2 LES PARTIES DU DISCOURS

  1. #1
    أبو ياسر

    أبو ياسر مدون نشيط

    -2-LES PARTIES DU DISCOURS


    LE NOM COMMUN


    (ou substantif)


    1) Morphologie


    Le nom est un mot qui est porteur d'un genre (le genre est fixe) et variable en nombre.


    Certains considèrent qu'il est parfois variable en genre : ainsi, le nom enfant peut être masculin ou féminin, comme concierge ou élève ; on dit alors qu'il est épicène. On trouve aussi : un comédien, une comédienne, et un certain nombre de mots de ce genre, surtout dans les noms de métiers, ou les animaux : un chat, une chatte.


    Pourtant, c'est sans doute abusif de parler de variabilité du nom, car par principe, ces noms désignent des êtres ; si on change de genre, on change d'être : un homme ne devient pas une femme ! Sinon, autant dire que homme est variable en genre, et que son féminin est femme ; de même pour étalon et jument, taureau et vache, etc. Il vaut mieux considérer que l'on a affaire à des mots de la même famille, quand c'est le cas, désignant le mâle et la femelle de l'espèce, ou du métier. Les noms épicènes sont utilisables dans les deux genres, ce qui n'est pas une variabilité.

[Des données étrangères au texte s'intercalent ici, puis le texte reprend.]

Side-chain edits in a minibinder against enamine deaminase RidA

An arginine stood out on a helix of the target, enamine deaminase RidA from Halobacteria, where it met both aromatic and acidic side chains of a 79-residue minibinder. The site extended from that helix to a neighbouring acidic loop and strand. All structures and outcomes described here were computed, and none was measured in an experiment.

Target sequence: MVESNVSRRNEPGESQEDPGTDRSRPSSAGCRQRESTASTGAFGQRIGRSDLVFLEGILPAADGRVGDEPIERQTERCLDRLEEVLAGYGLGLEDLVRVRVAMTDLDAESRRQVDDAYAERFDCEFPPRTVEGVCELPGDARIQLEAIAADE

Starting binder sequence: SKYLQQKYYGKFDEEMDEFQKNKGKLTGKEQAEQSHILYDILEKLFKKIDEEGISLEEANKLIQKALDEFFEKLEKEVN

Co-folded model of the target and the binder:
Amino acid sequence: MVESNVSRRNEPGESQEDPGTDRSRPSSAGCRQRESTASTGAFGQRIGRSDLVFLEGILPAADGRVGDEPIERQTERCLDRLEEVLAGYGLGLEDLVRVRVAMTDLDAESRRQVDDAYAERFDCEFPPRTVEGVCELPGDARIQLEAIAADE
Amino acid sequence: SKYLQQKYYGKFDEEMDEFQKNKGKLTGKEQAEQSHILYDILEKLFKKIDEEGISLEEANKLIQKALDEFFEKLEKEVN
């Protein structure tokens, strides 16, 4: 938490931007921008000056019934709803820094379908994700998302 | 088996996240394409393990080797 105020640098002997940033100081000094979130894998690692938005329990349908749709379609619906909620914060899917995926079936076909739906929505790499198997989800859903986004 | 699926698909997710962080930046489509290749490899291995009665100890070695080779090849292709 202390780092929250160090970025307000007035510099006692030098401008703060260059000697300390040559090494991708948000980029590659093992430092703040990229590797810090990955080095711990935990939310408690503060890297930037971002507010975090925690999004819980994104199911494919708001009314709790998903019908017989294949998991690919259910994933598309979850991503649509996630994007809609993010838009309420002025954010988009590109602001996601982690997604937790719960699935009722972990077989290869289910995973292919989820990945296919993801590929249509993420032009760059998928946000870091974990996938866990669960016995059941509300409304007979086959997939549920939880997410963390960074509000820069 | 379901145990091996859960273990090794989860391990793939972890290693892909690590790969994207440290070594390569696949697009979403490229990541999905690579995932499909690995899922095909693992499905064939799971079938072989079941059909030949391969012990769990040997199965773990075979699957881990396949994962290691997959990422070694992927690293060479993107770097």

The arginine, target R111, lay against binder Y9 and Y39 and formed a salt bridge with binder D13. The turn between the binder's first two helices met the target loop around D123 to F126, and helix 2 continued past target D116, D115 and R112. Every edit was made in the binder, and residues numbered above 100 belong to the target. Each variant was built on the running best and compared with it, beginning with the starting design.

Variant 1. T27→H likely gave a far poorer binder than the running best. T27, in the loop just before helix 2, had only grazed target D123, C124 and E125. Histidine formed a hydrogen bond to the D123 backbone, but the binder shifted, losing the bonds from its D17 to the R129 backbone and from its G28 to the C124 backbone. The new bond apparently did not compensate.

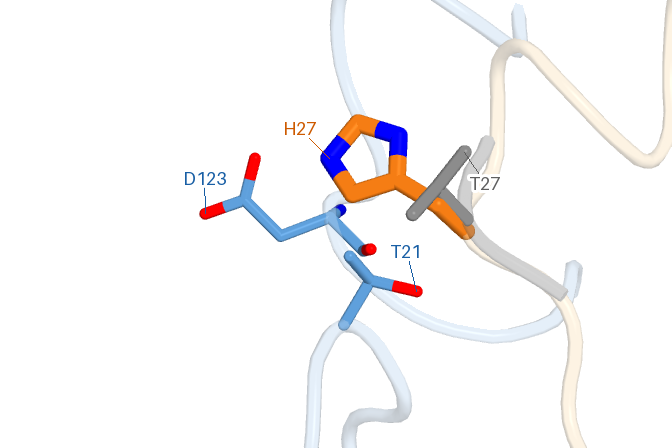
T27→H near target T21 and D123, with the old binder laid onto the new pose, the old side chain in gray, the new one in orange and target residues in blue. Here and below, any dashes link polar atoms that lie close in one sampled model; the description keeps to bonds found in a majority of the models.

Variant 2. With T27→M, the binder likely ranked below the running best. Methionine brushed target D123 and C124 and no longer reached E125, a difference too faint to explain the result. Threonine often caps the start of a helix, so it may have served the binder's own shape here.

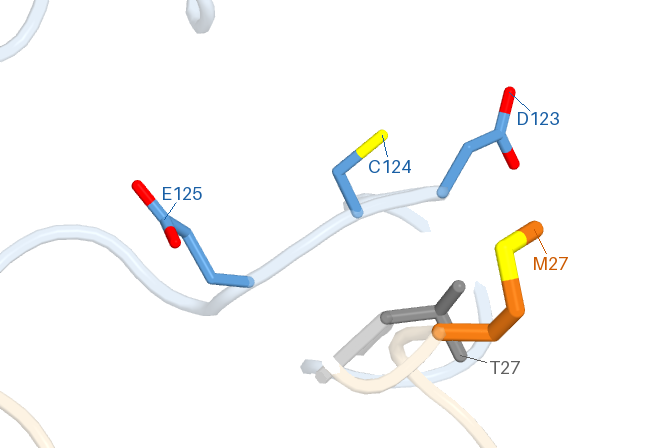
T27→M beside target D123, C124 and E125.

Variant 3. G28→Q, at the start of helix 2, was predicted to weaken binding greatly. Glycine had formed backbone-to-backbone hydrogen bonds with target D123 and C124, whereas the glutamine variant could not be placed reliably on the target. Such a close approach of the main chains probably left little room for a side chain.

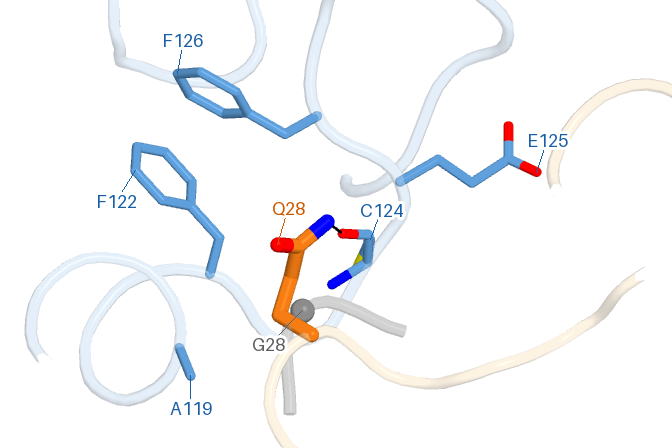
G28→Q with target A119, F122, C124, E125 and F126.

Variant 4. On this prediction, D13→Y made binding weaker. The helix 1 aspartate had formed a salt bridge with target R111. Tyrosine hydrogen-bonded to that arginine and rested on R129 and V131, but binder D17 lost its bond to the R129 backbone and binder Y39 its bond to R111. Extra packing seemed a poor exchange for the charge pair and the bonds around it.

    De rares noms possèdent les deux genres, avec rigoureusement le même sens : un ou une après-midi ; orgue et amour sont masculins au singulier, féminin au pluriel : un orgue / les grandes orgues ; un amour / nos anciennes amours ; un adjectif est féminin devant gens, mais masculin derrière lui : de bonnes gens / des gens intéressants. Il s'agit là d'usages archaïques, figés par l'habitude, et qui peuvent disparaître. Le féminin peut apparaître comme plus joli, plus poétique. De toute façon, sauf distinction biologique, le genre des noms est arbitraire.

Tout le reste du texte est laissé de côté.